▶ [The input]
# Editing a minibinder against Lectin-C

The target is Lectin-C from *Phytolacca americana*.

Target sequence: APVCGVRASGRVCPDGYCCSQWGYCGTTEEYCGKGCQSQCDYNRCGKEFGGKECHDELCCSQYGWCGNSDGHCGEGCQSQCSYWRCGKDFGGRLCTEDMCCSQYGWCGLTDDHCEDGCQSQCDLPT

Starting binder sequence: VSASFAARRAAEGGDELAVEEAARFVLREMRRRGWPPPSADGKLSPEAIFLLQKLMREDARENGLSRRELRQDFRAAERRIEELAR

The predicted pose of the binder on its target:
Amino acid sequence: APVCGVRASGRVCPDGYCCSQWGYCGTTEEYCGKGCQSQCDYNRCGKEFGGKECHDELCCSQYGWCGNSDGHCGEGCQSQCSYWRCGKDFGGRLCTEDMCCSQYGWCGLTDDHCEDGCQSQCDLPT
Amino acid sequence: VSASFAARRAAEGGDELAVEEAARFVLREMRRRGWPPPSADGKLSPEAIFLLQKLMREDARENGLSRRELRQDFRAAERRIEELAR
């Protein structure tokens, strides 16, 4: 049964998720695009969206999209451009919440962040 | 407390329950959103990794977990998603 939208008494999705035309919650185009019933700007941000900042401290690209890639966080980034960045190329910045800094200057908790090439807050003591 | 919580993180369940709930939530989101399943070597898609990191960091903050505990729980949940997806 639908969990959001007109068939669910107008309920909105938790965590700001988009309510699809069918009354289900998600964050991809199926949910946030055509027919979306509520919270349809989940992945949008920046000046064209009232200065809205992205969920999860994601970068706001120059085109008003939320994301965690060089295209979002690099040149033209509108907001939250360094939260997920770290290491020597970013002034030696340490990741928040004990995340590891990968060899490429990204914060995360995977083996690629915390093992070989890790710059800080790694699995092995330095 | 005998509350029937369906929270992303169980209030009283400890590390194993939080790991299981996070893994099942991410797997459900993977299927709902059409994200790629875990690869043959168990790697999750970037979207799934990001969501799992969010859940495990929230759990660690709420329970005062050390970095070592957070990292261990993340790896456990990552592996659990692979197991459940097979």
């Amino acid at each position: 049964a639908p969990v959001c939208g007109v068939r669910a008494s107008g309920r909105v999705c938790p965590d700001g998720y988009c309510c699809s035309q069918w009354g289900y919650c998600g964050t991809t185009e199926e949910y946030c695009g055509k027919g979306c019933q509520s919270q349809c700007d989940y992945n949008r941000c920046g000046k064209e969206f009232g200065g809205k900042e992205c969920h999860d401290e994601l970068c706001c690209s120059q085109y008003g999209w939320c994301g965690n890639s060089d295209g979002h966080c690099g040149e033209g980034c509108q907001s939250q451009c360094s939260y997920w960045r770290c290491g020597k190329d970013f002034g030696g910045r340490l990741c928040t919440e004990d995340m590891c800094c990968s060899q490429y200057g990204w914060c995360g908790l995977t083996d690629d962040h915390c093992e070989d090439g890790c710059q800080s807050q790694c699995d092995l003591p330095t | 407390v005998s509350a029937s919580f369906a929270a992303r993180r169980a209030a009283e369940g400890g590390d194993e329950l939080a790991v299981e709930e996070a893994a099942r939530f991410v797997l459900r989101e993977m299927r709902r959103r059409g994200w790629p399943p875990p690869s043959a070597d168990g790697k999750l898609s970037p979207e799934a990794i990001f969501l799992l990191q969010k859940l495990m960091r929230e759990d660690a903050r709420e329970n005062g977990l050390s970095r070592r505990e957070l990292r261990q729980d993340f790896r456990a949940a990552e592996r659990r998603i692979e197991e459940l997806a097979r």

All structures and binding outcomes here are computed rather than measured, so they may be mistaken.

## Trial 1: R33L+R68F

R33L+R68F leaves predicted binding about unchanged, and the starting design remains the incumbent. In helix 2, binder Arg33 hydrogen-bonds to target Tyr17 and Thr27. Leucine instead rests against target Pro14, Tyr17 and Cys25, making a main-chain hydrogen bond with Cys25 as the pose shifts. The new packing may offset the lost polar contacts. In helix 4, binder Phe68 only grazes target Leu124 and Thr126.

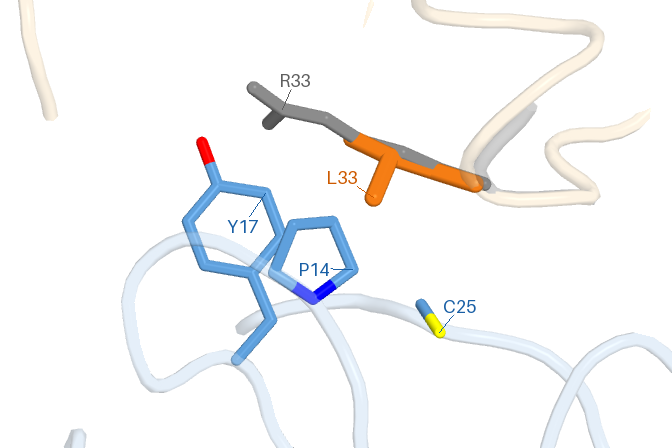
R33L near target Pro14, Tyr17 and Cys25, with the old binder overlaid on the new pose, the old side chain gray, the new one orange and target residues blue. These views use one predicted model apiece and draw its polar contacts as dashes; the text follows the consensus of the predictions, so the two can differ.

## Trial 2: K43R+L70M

▶ [Work order] Please transcribe the material line by line, exactly, from its opening line through the line that contains "The predicted pose".

▶ [Answer for this exercise]
# Editing a minibinder against Lectin-C

The target is Lectin-C from *Phytolacca americana*.

Target sequence: APVCGVRASGRVCPDGYCCSQWGYCGTTEEYCGKGCQSQCDYNRCGKEFGGKECHDELCCSQYGWCGNSDGHCGEGCQSQCSYWRCGKDFGGRLCTEDMCCSQYGWCGLTDDHCEDGCQSQCDLPT

Starting binder sequence: VSASFAARRAAEGGDELAVEEAARFVLREMRRRGWPPPSADGKLSPEAIFLLQKLMREDARENGLSRRELRQDFRAAERRIEELAR

The predicted pose of the binder on its target:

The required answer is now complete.